Work item >> Transcribe the entries below exactly, starting with the line that has "2. Changing phenylalanine" and stopping after the line that has "Phenylalanine 19 to arginine, overlaid"; no pictures belong in the copy.

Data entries
>>

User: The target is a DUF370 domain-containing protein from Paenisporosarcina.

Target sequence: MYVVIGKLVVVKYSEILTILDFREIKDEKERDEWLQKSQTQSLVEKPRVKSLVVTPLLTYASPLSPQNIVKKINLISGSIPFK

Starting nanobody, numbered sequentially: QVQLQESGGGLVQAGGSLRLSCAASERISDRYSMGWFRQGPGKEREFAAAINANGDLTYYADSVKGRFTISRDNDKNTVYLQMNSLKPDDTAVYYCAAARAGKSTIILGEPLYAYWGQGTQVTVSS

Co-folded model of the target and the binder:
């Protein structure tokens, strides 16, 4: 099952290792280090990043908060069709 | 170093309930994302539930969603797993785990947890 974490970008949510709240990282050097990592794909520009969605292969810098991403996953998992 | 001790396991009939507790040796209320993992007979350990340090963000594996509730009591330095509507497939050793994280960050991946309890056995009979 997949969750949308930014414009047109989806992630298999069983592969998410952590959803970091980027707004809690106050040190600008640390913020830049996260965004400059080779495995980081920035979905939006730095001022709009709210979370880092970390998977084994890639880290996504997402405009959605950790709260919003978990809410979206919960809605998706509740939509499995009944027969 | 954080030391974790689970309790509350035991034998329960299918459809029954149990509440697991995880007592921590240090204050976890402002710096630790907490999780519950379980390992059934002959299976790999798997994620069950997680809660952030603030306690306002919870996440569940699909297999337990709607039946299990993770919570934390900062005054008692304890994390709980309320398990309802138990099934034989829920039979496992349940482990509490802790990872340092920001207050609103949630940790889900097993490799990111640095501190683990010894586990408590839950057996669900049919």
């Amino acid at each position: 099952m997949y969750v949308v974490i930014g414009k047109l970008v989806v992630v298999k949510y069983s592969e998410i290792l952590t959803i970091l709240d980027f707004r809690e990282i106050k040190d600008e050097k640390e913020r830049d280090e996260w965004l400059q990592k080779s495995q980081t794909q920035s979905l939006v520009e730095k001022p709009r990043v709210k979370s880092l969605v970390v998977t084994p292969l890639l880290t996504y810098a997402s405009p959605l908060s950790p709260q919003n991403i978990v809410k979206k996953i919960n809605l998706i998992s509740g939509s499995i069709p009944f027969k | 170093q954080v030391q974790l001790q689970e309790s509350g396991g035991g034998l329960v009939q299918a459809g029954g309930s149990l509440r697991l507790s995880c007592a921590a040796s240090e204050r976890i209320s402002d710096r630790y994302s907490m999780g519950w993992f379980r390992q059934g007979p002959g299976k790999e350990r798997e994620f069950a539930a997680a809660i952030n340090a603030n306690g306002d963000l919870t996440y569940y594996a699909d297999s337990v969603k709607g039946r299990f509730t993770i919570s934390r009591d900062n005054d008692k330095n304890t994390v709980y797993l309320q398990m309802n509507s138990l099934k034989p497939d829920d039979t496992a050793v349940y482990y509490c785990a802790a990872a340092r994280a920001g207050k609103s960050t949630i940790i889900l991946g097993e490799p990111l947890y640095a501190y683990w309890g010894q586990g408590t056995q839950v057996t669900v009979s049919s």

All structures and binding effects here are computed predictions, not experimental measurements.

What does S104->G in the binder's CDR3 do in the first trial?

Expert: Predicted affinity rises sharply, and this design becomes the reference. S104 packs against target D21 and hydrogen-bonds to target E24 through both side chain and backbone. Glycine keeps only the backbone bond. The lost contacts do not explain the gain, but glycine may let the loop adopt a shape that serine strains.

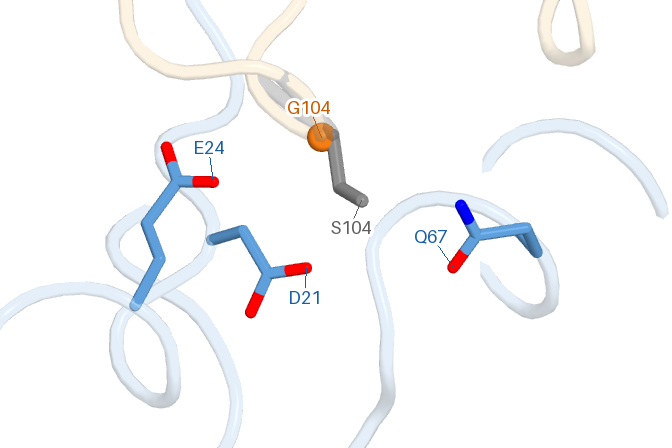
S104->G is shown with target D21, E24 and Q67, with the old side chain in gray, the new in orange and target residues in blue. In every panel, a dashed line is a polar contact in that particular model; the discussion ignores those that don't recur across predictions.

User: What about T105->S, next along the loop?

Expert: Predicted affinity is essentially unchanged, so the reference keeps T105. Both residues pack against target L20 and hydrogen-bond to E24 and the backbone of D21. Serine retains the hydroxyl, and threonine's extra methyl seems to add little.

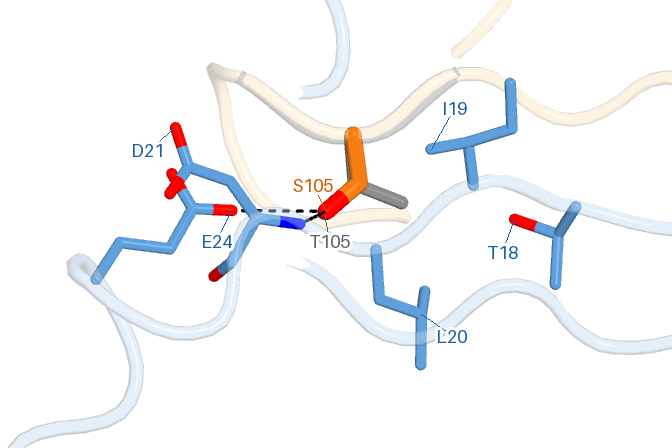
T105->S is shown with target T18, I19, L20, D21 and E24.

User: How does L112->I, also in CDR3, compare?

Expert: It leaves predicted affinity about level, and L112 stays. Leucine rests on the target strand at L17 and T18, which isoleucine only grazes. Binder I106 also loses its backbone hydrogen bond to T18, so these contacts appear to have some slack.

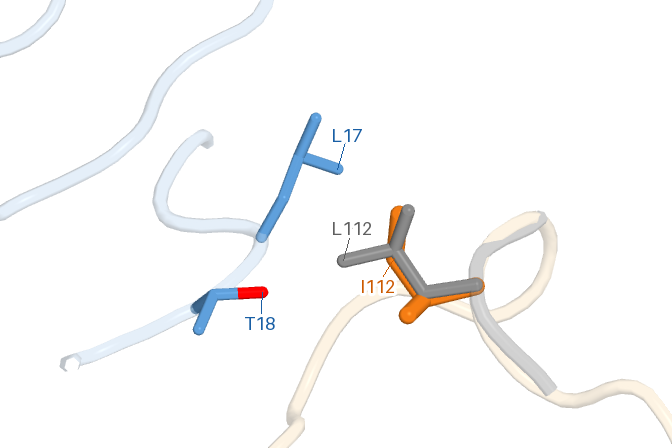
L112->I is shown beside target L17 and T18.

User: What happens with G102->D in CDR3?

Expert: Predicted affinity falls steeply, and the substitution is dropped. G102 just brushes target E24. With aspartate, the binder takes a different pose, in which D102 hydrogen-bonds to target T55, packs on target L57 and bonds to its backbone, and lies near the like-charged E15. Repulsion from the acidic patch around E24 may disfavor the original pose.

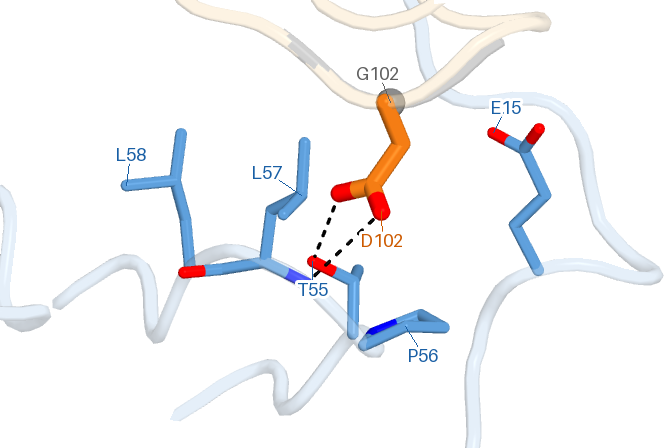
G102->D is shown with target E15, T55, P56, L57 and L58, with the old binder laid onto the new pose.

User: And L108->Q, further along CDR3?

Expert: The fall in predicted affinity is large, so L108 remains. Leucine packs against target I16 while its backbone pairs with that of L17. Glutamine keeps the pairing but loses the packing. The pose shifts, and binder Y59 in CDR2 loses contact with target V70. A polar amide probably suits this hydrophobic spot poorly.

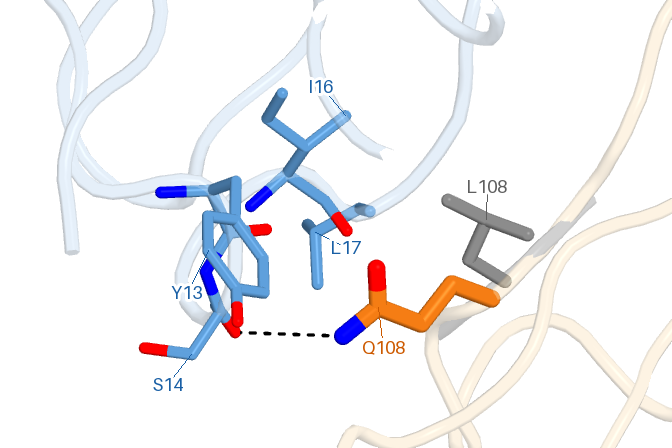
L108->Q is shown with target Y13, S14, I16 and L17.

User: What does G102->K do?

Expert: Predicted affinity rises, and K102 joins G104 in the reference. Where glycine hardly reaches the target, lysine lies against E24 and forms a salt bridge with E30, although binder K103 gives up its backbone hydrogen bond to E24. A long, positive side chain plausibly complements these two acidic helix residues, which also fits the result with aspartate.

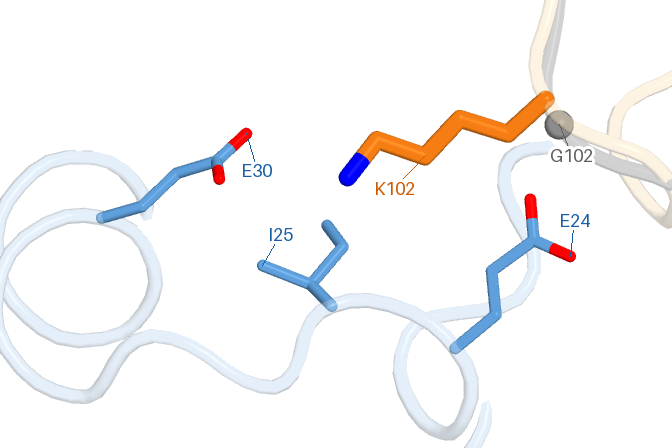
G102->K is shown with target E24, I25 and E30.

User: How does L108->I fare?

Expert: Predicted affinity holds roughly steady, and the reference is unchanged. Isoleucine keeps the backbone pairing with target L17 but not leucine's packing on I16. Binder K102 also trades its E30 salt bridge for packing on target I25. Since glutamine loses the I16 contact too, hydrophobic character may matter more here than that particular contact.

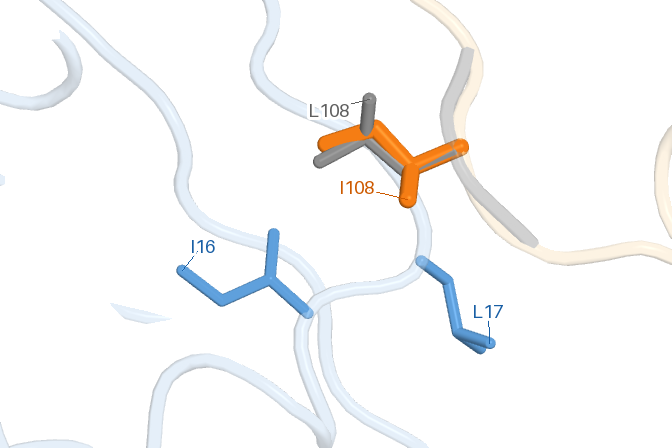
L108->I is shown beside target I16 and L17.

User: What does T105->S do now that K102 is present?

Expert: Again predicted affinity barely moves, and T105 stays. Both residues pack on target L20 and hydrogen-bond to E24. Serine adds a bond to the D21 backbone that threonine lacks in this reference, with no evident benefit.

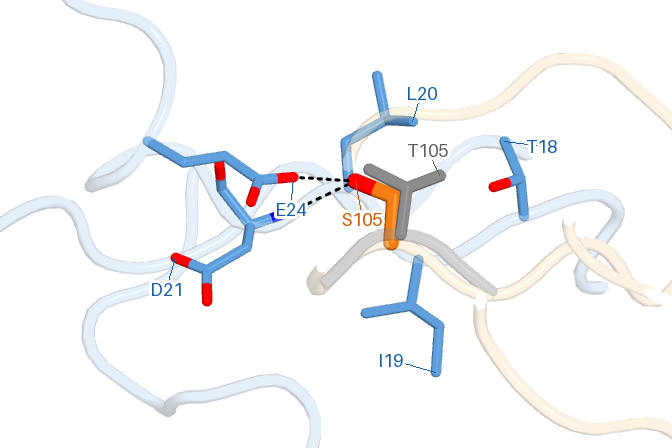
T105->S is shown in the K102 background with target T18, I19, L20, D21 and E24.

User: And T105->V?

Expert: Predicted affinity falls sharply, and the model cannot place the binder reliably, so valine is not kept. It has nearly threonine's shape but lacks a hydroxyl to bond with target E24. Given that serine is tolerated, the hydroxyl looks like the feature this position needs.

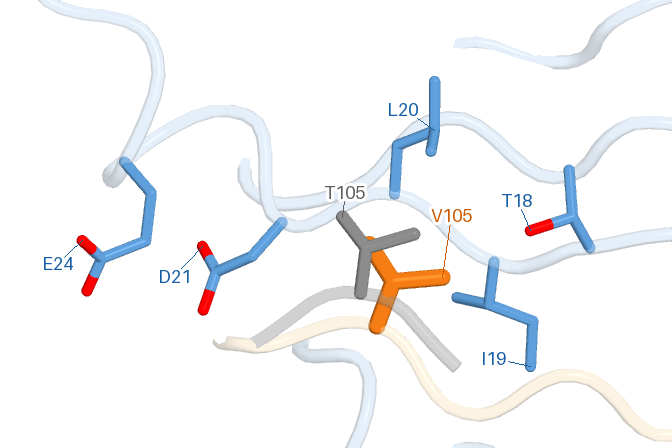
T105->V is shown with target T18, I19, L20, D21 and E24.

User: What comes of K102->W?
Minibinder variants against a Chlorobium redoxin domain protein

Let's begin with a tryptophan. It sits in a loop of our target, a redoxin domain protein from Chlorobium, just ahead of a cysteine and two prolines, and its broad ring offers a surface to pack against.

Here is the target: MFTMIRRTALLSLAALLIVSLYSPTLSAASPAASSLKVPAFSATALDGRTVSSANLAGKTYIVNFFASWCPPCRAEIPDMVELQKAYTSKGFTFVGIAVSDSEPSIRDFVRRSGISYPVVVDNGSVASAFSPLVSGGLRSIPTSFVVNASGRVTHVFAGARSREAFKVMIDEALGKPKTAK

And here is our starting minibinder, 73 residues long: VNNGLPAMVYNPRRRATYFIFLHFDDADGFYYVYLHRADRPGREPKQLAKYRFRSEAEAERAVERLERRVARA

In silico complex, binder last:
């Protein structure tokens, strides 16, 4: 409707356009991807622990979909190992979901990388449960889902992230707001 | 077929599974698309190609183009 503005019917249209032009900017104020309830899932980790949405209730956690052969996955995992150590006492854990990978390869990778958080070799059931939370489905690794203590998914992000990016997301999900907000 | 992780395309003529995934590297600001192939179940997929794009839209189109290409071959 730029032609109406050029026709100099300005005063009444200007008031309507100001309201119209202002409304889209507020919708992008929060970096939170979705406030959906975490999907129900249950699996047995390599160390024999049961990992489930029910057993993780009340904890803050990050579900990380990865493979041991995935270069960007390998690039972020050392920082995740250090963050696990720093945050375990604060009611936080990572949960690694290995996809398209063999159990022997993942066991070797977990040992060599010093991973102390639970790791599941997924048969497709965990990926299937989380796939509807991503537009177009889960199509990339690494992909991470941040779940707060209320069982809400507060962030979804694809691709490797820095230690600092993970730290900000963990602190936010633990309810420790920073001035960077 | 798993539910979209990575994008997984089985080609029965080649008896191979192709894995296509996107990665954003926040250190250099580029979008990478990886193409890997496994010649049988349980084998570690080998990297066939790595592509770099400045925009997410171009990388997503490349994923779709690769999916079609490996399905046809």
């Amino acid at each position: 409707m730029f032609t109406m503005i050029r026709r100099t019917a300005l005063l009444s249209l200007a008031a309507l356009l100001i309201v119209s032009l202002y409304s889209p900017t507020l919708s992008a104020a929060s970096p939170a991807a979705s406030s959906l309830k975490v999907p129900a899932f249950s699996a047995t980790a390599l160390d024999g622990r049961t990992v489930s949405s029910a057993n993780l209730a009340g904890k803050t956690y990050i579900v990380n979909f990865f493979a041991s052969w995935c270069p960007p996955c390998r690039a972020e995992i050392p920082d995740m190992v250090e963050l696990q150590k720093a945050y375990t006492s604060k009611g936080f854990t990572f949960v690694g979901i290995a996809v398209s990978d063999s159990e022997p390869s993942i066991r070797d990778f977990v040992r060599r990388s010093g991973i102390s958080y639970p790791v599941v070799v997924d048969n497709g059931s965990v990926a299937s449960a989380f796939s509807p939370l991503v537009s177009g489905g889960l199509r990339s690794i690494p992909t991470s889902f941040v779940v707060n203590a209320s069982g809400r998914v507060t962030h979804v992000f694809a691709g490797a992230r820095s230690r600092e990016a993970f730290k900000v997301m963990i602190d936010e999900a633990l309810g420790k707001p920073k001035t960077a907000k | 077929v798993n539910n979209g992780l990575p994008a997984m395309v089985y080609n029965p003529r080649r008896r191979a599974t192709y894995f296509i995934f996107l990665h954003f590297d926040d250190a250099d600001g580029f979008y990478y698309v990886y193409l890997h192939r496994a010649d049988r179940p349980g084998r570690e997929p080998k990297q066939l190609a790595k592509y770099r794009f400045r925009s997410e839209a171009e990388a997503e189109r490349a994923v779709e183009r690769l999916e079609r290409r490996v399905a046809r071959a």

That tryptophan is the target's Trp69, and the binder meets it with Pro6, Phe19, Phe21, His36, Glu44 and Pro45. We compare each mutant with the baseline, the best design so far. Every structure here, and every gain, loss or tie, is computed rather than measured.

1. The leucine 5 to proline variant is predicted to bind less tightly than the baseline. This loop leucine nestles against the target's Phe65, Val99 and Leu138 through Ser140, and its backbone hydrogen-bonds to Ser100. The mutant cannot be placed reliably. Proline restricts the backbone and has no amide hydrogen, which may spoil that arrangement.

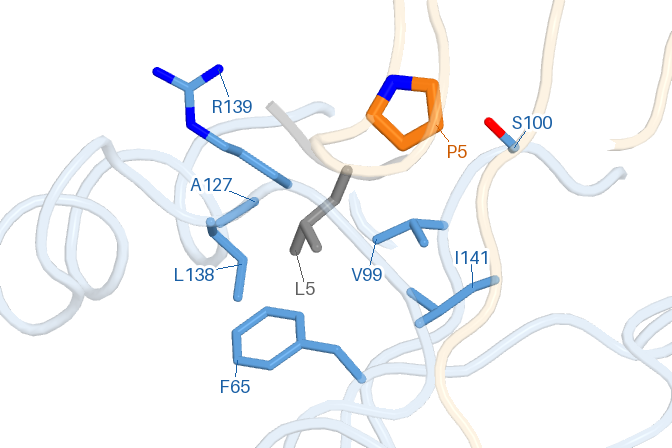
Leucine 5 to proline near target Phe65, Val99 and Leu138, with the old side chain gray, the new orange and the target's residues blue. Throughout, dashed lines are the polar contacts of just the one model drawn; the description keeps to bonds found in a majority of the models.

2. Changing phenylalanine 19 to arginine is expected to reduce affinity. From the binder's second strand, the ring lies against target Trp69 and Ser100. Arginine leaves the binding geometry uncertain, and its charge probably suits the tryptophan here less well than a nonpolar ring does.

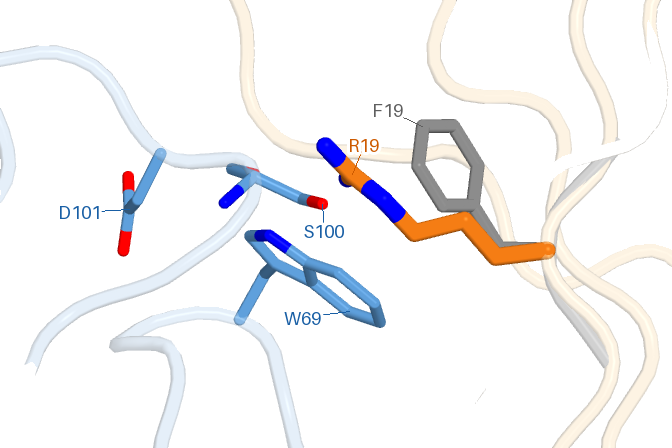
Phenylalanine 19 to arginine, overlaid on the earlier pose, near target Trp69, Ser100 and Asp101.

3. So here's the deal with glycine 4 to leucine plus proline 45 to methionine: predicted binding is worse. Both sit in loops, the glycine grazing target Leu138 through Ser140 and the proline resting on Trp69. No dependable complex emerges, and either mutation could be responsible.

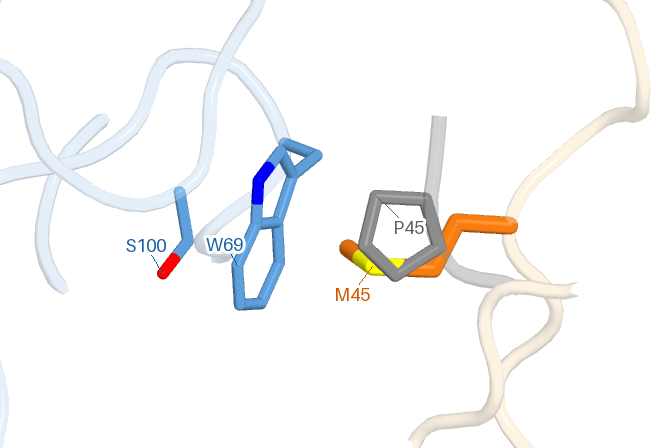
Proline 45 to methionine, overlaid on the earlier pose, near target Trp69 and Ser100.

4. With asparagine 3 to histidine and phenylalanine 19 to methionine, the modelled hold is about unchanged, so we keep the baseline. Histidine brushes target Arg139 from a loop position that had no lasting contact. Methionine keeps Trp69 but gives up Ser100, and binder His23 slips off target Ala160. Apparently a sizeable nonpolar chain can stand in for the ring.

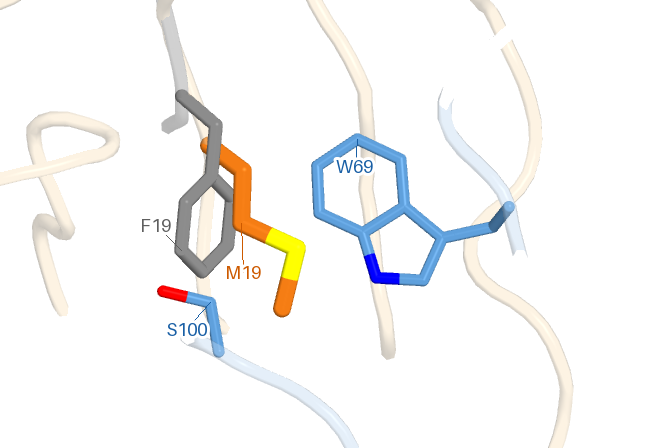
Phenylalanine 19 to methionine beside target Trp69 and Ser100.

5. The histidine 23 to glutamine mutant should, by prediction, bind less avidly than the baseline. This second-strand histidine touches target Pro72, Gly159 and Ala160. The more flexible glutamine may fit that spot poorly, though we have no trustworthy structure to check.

<<

Expected answer >>
2. Changing phenylalanine 19 to arginine is expected to reduce affinity. From the binder's second strand, the ring lies against target Trp69 and Ser100. Arginine leaves the binding geometry uncertain, and its charge probably suits the tryptophan here less well than a nonpolar ring does.

Phenylalanine 19 to arginine, overlaid on the earlier pose, near target Trp69, Ser100 and Asp101.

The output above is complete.